[Stored data — start]

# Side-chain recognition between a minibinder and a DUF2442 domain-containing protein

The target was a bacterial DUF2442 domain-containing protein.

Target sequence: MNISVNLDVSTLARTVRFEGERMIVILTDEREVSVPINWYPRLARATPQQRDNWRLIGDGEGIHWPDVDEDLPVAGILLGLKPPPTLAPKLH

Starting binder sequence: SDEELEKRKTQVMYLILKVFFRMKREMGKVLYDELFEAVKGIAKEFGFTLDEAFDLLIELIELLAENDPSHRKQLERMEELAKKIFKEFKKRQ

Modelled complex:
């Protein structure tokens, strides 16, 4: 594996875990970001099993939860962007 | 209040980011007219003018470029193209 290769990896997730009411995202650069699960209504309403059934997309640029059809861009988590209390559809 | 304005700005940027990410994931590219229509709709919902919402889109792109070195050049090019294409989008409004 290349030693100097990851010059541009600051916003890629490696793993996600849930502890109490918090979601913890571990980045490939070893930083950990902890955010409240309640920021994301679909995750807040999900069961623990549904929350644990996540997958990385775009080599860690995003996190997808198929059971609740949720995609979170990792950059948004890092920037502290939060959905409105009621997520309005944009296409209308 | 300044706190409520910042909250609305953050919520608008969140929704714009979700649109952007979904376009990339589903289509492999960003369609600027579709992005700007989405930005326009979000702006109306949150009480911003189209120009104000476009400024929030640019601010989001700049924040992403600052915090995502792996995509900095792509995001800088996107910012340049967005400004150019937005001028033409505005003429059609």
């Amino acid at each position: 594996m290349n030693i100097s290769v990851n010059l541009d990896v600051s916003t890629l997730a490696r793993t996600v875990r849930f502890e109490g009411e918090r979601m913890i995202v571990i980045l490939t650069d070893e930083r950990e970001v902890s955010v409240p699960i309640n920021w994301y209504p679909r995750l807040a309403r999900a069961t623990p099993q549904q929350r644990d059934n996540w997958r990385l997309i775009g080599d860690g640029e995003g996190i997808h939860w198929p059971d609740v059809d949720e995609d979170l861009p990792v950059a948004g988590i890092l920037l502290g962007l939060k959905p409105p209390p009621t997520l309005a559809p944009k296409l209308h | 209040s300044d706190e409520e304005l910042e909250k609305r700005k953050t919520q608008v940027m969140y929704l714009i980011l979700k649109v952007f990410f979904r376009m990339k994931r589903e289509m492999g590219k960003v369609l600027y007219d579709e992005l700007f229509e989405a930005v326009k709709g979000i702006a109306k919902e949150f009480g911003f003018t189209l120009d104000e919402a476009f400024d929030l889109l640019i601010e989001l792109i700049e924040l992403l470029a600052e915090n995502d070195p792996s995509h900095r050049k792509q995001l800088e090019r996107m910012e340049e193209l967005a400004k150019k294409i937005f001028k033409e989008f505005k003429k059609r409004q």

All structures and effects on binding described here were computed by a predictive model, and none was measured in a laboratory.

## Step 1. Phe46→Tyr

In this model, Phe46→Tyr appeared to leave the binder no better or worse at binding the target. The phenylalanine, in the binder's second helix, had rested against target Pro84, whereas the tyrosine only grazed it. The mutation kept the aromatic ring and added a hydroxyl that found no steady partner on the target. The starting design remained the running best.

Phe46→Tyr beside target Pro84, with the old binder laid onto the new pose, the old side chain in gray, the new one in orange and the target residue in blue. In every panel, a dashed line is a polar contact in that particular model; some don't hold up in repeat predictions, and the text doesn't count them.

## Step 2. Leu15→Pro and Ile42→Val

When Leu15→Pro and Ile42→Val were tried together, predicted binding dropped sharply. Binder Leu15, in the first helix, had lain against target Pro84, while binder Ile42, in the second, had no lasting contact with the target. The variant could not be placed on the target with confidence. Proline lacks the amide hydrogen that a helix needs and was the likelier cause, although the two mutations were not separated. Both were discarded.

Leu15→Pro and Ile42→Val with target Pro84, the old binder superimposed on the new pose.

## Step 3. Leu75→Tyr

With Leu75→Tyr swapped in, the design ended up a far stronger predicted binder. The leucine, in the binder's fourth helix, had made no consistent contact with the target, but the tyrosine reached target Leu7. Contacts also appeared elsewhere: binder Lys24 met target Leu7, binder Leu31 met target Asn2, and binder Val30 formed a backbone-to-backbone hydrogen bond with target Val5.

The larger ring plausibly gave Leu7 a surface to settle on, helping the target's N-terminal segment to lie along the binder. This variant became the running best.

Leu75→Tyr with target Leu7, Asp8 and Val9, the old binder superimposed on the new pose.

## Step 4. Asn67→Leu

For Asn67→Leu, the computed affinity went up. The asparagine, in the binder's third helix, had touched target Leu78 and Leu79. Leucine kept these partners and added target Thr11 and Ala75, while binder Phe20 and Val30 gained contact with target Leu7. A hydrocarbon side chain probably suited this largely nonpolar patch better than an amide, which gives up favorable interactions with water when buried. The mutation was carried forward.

[Stored data — finish]
[Stored data — start]

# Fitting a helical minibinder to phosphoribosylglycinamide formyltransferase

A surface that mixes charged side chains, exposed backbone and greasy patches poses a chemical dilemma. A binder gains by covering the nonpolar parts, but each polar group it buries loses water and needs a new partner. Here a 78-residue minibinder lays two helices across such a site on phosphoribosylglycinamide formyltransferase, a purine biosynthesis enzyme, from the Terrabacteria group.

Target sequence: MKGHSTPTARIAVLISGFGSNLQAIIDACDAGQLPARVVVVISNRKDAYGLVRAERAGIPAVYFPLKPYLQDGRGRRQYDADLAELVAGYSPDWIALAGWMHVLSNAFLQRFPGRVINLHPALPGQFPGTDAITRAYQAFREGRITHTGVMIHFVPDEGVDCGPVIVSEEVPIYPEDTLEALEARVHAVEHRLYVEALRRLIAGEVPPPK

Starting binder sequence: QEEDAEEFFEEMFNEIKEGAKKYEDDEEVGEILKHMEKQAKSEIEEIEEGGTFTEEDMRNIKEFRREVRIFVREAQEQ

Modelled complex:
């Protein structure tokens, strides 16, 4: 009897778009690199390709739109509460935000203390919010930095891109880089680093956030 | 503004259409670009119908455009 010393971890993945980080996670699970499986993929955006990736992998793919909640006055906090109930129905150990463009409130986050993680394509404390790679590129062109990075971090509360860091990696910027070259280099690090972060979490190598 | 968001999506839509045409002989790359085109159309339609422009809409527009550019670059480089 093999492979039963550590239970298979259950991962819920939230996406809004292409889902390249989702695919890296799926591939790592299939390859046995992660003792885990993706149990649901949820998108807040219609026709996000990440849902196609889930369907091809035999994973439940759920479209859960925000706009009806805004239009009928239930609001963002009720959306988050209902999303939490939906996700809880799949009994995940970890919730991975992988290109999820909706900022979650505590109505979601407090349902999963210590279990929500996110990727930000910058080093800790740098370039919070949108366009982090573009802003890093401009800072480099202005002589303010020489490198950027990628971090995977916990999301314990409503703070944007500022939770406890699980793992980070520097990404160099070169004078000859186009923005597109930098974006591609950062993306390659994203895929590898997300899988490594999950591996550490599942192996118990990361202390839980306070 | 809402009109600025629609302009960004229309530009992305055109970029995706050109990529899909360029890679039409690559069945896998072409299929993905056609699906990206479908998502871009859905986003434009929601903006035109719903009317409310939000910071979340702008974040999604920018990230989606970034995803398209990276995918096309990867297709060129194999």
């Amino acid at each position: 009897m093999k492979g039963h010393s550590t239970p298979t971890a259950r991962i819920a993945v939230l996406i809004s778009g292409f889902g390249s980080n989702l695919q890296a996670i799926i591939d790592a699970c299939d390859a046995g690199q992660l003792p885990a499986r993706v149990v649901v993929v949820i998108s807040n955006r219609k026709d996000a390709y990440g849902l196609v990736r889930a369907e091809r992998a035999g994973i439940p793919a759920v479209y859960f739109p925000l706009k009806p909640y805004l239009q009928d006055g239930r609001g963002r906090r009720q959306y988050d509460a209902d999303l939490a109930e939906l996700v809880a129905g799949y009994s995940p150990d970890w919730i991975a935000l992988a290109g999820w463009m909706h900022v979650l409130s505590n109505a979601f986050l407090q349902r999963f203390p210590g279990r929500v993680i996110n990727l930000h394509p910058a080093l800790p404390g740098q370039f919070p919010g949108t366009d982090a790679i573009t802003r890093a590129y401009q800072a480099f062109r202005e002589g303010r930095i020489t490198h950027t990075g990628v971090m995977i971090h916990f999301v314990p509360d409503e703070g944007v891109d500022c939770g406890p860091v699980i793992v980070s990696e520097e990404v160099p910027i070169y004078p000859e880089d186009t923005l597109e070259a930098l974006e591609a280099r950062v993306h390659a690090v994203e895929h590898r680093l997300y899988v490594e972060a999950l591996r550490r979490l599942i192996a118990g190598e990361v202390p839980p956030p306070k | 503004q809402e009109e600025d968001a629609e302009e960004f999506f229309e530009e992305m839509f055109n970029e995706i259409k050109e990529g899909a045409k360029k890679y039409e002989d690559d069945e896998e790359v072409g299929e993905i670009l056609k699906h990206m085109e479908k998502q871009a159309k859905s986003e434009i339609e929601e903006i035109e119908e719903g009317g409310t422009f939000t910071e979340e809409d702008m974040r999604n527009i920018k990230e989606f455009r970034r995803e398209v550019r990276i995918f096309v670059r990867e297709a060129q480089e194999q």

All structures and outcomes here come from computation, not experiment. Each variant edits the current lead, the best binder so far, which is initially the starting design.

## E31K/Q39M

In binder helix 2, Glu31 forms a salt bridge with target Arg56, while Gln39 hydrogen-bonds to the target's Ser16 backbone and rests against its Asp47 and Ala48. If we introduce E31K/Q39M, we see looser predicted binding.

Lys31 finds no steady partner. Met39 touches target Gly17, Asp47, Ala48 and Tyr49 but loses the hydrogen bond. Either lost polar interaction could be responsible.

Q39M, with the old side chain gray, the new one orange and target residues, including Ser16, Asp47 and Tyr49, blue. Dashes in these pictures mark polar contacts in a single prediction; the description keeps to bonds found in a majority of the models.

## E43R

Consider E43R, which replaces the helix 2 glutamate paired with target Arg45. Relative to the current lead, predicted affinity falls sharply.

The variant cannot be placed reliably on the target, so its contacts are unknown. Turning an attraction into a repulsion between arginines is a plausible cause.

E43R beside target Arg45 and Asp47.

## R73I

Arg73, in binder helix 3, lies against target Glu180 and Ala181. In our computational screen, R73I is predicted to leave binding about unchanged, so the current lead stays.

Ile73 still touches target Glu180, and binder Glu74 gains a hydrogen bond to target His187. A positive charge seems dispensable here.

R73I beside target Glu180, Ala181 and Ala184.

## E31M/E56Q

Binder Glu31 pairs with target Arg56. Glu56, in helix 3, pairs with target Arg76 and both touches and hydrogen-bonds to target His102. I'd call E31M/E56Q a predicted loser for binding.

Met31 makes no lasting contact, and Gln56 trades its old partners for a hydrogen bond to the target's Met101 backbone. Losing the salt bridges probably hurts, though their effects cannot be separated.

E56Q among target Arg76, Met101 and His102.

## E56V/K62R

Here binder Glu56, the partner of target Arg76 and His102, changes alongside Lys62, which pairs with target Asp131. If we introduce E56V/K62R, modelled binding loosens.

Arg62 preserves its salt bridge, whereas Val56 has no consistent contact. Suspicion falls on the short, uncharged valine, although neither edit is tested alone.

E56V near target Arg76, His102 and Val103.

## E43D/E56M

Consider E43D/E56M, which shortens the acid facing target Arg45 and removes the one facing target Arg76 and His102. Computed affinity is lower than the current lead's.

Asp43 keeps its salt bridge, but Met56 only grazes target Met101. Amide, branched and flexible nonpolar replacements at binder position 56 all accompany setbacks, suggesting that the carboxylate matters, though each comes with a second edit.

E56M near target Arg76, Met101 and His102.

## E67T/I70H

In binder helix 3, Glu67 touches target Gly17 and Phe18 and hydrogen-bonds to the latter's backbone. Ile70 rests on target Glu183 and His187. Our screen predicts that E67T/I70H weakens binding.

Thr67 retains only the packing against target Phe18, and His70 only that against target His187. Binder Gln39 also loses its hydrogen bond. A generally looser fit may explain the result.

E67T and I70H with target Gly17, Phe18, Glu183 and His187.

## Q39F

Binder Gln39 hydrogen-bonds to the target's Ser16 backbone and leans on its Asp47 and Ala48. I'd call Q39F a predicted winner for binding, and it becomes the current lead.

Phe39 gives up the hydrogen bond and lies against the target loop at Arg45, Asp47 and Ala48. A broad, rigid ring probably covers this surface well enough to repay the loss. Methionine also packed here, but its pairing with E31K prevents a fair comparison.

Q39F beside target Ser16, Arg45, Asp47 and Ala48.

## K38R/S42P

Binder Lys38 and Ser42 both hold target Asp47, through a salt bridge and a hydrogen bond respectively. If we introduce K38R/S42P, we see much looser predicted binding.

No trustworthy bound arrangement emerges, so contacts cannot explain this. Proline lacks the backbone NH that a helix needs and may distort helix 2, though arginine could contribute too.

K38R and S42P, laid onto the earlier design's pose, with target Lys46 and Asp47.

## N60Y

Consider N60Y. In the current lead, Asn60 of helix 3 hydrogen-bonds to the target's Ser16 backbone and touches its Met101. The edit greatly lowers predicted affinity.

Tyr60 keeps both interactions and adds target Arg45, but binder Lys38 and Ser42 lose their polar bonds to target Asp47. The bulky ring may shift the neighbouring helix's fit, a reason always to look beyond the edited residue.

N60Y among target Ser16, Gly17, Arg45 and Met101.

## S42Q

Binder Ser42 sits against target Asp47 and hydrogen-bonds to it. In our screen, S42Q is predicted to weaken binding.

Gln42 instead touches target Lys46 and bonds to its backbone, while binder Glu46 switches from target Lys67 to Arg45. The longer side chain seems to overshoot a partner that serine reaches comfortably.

[Stored data — finish]

_Work to be completed_
With the string "separated" as the key, filter the data above and show the lines that match.

_Task answer_
When Leu15→Pro and Ile42→Val were tried together, predicted binding dropped sharply. Binder Leu15, in the first helix, had lain against target Pro84, while binder Ile42, in the second, had no lasting contact with the target. The variant could not be placed on the target with confidence. Proline lacks the amide hydrogen that a helix needs and was the likelier cause, although the two mutations were not separated. Both were discarded.
Met31 makes no lasting contact, and Gln56 trades its old partners for a hydrogen bond to the target's Met101 backbone. Losing the salt bridges probably hurts, though their effects cannot be separated.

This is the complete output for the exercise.